Pour l'instant, rien ne montre que Clausewitz se fait l'apôtre de la stratégie directe. Concernant la ruse, il ne dit pas qu'elle est dépourvue d'utilité (si elle marche, elle marche). Et il ne s'oppose pas ainsi à Sun Tzu lorsque celui-ci fait comprendre que la ruse accroît la force d'une armée. Clausewitz remarque juste que, soit, on y met aucun effort et l'adversaire ne sera pas dupée, soit on y met des efforts et on prend le risque fatal d'échouer alors que les forces auraient pu être dirigées vers des actions moins risquées mais décisives.
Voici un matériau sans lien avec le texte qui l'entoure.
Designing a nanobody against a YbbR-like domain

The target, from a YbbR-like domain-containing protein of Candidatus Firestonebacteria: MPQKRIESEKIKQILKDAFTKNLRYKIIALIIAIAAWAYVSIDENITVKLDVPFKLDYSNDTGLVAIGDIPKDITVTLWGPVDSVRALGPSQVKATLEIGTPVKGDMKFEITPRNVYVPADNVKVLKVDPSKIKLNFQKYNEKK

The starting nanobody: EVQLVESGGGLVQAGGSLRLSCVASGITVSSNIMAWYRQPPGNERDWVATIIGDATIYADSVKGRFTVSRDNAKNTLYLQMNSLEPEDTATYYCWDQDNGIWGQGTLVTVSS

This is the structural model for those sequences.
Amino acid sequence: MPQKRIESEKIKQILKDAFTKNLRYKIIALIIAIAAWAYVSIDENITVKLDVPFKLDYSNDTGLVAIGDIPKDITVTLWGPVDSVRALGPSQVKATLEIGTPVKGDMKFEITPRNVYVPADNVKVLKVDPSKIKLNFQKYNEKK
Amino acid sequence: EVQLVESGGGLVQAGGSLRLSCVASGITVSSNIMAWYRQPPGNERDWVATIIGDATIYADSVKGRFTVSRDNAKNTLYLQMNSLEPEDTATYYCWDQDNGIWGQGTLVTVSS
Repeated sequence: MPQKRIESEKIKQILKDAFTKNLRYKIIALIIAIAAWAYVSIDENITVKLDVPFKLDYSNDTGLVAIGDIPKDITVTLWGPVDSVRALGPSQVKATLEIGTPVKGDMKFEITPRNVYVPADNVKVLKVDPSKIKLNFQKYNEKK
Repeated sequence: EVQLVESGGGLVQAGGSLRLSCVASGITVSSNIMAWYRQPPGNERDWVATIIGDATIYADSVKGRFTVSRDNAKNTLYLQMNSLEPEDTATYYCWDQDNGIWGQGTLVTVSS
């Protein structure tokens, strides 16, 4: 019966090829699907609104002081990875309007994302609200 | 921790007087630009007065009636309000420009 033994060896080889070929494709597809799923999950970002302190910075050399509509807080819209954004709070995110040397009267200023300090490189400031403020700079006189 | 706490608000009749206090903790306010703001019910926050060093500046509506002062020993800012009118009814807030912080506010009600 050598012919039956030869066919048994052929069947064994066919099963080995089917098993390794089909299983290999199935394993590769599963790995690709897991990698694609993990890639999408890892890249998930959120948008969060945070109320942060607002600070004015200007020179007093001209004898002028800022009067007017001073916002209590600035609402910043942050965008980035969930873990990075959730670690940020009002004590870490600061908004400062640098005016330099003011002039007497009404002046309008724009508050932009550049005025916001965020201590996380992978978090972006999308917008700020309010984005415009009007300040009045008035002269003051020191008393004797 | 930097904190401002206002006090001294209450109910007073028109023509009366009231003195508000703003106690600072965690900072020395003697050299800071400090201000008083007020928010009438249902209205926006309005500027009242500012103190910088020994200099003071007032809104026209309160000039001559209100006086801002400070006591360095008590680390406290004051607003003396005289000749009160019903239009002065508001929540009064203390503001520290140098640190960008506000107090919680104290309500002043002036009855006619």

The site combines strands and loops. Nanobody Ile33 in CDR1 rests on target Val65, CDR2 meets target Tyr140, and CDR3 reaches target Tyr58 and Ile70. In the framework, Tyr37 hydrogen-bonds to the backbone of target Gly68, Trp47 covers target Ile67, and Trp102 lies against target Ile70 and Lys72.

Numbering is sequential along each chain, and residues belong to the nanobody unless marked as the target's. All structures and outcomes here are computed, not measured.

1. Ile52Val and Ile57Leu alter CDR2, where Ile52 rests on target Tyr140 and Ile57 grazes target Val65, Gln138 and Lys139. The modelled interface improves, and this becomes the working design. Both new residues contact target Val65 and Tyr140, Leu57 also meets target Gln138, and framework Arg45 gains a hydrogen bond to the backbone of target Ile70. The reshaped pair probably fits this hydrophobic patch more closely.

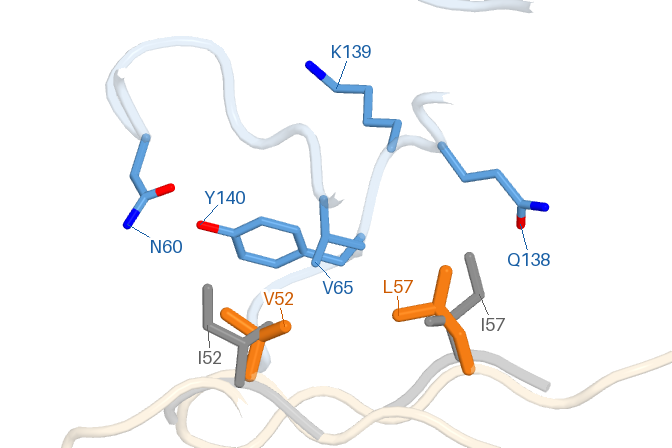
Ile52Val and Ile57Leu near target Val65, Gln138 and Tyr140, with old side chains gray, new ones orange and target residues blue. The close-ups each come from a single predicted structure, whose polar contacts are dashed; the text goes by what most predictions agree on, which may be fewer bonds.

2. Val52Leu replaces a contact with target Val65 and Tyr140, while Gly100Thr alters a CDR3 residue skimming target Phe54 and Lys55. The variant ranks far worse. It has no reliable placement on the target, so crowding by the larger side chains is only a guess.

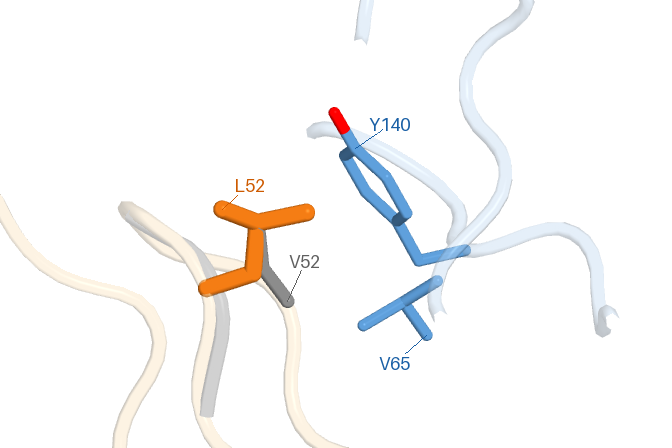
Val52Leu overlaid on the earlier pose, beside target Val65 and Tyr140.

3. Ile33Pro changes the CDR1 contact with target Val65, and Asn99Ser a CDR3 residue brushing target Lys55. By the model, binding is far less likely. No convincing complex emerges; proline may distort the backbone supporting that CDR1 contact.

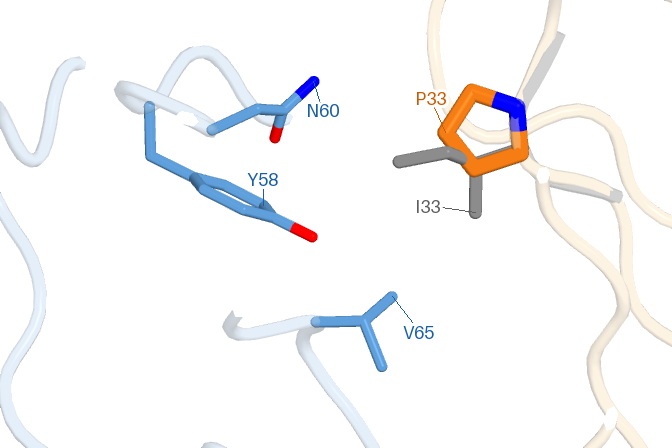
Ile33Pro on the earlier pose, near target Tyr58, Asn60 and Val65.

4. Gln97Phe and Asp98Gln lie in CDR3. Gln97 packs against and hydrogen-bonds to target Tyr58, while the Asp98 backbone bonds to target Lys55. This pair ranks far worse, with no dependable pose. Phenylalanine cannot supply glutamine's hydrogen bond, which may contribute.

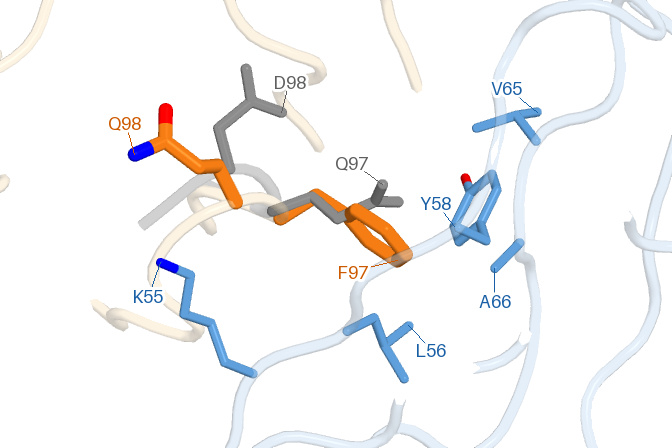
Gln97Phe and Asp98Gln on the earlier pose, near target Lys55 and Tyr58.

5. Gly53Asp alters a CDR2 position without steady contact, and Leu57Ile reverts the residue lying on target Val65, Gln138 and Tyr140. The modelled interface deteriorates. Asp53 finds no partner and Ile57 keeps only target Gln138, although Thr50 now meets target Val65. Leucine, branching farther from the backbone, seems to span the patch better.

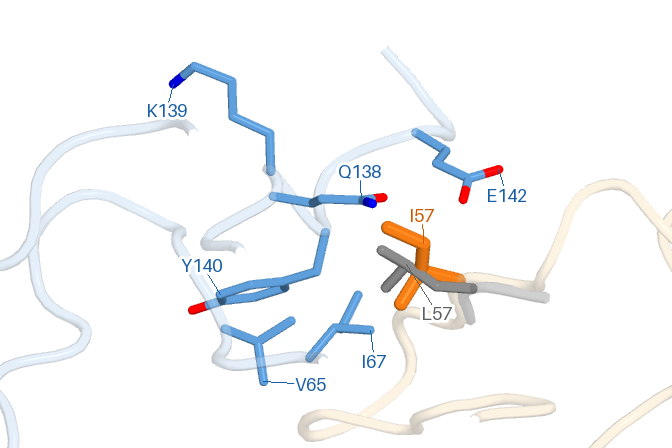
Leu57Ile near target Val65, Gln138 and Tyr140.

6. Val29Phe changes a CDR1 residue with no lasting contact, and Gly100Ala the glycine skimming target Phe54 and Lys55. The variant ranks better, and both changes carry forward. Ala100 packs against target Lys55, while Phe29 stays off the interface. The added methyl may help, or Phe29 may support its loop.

Conclusion de Clausewitz :

De ses propres mots, il dit qu'il tire comme conclusion "qu'un général a surtout besoin d'une vue juste et pénétrante, qualité plus nécessaire et plus utile que la ruse [...]".

Mais il explique ensuite que la ruse trouve toute son utilité pour une armée dont les forces sont très faibles, une armée au bord de la déroute. Il affirme même que "plus la situation est désolée, plus tout pousse à tenter un dernier coup désespéré, et d'autant plus volontiers la ruse s'allie à l'audace". En effet, précédemment, Clausewitz nous dit que la ruse est coûteuse, hasardeuse, et donc dangereuse. Or, lors d'une situation désespérée, aucun surcoût est inutile : la défaite est de toute façon inéluctable, admise. Ainsi, pourquoi ne pas tenter le coût et se donner les chances de renverser la situation par une action audacieuse ? C'est ce qu'il explique dans son dernier paragraphe :

  • "Quitte de tout calcul, sans souci de sanction ultérieure, l'audace et la ruse s'intensifient mutuellement, en concentrant sur un seul point une lueur d'espoir imperceptible, mais encore susceptible de s'embraser."
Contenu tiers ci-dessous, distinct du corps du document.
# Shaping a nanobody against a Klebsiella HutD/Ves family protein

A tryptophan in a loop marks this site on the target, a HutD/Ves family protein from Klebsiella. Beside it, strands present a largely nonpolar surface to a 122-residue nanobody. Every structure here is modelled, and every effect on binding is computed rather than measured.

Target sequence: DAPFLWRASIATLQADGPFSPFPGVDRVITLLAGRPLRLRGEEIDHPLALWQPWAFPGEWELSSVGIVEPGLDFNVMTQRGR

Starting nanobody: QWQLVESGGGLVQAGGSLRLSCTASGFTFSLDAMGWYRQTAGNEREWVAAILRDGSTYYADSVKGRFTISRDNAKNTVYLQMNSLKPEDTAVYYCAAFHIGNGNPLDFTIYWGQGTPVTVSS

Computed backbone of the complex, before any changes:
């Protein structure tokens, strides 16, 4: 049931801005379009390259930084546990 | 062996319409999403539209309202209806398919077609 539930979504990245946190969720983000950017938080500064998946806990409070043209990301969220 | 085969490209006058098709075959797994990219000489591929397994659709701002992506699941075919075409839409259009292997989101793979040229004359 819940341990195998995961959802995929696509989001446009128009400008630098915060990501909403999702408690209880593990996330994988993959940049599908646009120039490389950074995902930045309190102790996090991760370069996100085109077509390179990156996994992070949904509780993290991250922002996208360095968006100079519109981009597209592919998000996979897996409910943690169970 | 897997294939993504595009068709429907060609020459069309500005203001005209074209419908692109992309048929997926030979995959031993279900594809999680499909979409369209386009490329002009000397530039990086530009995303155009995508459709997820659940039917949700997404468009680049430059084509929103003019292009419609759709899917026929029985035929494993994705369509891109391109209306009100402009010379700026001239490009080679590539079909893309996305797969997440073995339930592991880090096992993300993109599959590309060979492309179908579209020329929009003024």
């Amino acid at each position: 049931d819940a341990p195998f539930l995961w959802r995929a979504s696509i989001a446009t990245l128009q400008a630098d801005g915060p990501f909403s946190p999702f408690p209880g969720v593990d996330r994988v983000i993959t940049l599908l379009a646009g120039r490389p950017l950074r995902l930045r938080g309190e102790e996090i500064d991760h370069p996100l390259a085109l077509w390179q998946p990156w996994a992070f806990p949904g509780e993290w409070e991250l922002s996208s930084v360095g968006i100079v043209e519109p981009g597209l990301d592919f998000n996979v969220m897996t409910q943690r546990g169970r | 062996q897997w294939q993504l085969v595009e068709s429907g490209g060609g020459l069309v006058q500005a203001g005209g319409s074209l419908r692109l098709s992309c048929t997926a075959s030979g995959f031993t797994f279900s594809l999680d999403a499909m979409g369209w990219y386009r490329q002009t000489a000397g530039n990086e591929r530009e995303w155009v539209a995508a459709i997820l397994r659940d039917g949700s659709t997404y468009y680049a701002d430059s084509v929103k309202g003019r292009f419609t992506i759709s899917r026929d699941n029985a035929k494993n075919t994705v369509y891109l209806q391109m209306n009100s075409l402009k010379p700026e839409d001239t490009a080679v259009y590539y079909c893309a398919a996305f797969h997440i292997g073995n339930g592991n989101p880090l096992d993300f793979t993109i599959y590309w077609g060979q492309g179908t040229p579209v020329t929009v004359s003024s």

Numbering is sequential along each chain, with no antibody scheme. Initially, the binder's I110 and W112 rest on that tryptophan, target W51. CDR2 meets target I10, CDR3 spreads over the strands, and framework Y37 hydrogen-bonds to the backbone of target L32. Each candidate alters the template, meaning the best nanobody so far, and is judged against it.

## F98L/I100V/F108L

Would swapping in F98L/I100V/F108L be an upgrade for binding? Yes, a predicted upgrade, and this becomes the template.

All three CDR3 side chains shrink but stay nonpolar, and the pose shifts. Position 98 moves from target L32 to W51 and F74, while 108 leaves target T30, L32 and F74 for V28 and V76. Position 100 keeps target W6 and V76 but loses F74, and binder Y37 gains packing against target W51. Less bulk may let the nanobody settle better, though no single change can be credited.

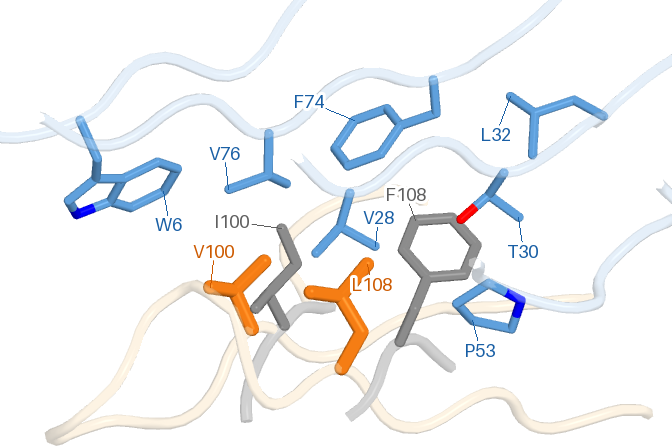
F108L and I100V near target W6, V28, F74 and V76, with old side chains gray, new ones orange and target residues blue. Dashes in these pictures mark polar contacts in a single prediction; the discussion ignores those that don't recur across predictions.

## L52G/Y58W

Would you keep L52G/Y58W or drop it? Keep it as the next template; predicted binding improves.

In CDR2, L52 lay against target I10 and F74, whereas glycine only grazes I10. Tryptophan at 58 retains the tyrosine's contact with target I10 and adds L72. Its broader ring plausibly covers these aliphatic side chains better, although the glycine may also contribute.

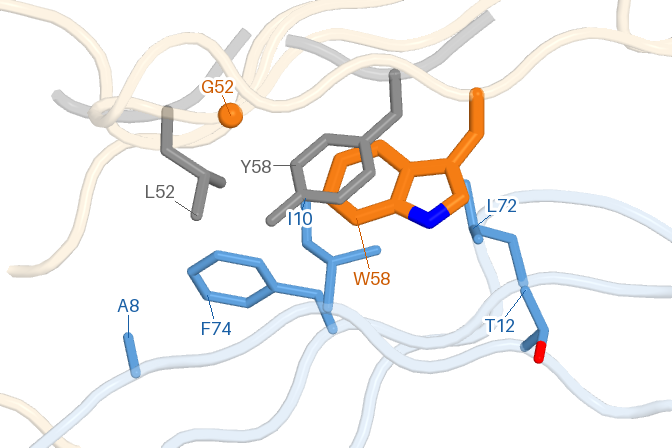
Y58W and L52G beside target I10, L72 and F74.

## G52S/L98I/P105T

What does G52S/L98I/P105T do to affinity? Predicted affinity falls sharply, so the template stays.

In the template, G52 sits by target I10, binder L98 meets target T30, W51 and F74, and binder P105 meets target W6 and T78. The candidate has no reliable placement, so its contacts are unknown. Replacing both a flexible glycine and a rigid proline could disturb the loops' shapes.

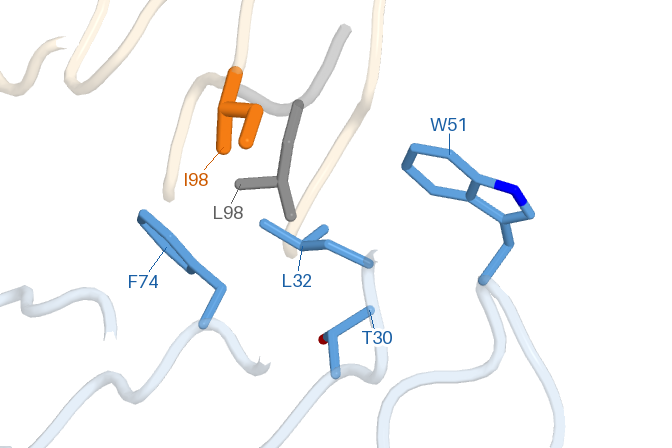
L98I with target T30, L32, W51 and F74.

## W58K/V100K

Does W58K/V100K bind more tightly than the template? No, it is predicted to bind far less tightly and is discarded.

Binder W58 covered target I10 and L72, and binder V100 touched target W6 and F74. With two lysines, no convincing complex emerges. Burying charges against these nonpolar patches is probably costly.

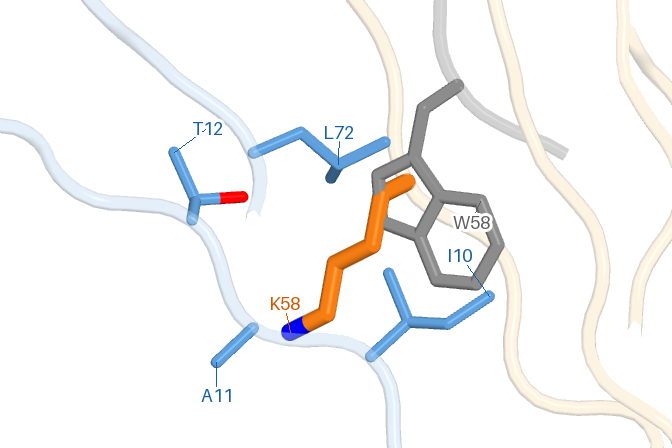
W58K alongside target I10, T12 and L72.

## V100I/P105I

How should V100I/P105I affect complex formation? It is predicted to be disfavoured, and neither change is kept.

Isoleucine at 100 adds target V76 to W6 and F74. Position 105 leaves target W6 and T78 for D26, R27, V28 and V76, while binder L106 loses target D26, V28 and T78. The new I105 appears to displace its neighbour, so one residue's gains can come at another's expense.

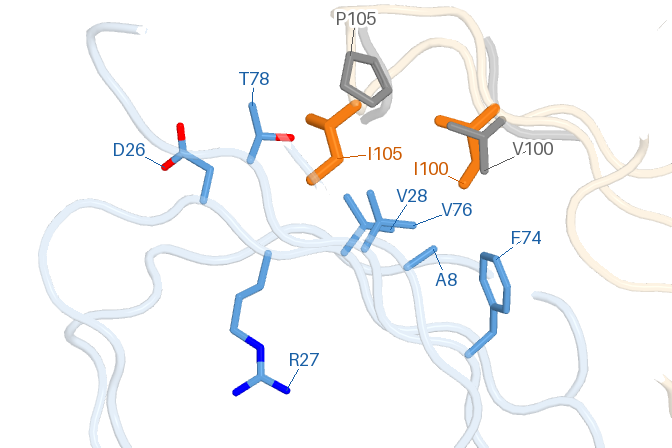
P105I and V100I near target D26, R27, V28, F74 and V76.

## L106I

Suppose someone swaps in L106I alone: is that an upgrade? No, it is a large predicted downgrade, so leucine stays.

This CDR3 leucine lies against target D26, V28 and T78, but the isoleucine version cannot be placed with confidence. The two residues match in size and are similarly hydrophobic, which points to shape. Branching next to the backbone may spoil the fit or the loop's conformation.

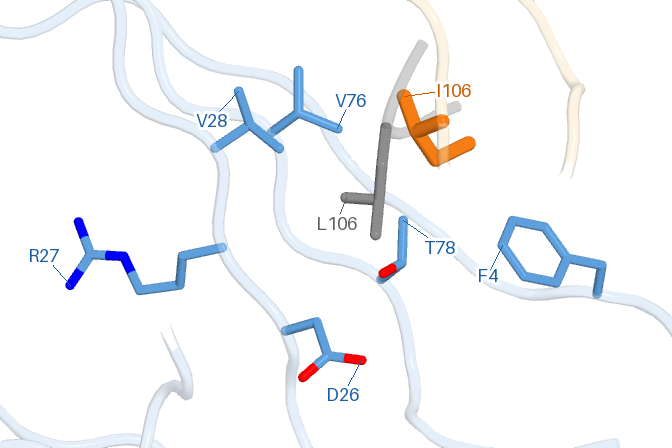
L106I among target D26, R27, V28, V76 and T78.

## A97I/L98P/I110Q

Si Keynes s'était essayé à la stratégie, il n'aurait pas dit mieux. Quoi de mieux qu'une ambitieuse politique de relance pour faire repartir la croissance ? Quoi de mieux qu'une action audacieuse pour inverser la tendance ?
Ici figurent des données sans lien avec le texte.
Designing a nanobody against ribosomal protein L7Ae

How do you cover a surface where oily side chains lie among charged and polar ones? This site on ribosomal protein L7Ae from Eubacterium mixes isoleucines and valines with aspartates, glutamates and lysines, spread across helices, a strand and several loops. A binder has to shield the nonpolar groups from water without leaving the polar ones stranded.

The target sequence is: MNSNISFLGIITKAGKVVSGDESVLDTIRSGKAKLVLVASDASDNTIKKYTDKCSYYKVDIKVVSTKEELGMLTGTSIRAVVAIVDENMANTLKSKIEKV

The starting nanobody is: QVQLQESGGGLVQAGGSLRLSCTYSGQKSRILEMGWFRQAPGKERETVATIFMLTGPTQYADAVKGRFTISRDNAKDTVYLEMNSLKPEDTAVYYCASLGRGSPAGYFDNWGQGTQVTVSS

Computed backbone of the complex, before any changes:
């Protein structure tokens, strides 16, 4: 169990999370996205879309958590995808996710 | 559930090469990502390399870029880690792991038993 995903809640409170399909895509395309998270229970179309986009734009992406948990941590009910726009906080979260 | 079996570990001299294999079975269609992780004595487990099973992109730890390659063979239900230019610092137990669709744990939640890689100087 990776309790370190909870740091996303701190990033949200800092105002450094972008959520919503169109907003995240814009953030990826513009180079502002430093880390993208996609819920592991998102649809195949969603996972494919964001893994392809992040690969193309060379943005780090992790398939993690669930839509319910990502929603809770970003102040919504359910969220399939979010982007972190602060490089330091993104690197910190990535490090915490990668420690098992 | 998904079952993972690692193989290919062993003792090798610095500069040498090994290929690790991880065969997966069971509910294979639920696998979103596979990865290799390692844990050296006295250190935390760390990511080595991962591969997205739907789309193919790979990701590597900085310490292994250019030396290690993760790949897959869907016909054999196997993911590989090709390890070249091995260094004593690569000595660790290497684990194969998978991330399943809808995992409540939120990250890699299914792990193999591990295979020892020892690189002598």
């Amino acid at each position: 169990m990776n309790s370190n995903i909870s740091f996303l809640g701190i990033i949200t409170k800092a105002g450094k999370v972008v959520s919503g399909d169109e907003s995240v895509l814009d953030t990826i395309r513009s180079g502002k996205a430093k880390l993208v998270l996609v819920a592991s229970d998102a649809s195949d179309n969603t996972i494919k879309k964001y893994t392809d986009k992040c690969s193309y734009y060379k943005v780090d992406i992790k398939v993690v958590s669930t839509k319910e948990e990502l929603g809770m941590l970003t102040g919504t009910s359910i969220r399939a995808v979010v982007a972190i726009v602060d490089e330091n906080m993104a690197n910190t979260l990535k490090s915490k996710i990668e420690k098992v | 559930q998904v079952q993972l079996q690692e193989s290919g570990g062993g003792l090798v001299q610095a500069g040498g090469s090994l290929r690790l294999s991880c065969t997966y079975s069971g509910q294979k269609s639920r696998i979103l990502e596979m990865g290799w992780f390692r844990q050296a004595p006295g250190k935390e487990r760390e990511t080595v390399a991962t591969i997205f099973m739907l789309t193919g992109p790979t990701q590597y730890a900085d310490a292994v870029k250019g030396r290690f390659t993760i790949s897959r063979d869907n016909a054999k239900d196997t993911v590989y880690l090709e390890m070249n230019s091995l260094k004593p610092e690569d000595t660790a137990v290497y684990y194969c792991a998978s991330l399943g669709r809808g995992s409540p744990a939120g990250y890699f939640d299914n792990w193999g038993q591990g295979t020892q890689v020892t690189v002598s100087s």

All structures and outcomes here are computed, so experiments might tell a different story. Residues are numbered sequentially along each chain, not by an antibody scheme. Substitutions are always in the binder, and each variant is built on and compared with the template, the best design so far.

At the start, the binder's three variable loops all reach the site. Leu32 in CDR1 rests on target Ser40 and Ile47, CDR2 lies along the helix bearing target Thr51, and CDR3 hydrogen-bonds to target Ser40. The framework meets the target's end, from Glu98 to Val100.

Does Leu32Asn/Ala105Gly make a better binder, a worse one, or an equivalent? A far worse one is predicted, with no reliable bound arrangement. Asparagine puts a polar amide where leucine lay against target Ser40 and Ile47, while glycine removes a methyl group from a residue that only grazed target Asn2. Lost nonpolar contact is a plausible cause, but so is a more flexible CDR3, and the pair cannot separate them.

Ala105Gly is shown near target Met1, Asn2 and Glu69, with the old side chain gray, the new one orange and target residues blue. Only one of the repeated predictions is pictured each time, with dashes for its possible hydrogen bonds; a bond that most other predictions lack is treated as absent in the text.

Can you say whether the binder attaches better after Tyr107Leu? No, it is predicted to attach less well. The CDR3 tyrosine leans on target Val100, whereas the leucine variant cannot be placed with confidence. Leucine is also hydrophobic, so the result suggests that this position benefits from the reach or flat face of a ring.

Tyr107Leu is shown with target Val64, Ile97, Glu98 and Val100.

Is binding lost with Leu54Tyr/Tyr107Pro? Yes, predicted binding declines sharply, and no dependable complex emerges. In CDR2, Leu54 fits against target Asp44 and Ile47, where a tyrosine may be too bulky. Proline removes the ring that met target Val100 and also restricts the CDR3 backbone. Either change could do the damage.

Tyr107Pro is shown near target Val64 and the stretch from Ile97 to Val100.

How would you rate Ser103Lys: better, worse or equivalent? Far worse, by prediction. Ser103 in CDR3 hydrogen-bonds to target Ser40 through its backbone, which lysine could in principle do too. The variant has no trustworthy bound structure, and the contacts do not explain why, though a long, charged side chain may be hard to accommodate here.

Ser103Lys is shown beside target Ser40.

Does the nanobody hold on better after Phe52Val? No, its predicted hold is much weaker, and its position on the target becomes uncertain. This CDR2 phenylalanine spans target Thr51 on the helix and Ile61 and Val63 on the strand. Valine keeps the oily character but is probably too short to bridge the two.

Dans un précédent billet, nous avions recommandé la même utilisation de la ruse. Cela n'est que du bon sens. Henri IV lors de la bataille de Fontaine-Française, les Allemands lors de la bataille des Ardennes (et d'une certaine mesure en 1940 comme ils étaient en mauvaise posture stratégique et géopolitique), Hannibal lors de seconde guerre punique, etc. Ces exemples montrent que les généraux ont avant tout rusé lorsqu'ils n'avaient plus le choix.

Et l'histoire montre également la pertinence de la pensée clausewitzienne. Si nous prenons l'exemple de l'Allemagne en 1940, le plan allemand était un coup de poker qui était, à la fois, nécessaire et si risqué puisque si le plan échouait (et il n'a pas échoué de peu) l'Allemagne perdait.

En définitive, Clausewitz ne rejette pas du tout la ruse, ni une quelconque approche indirecte. Clausewitz analyse l'acte de ruse et en conclut qu'elle est le plus souvent dangereuse et nuisible, mais parfois nécessaire.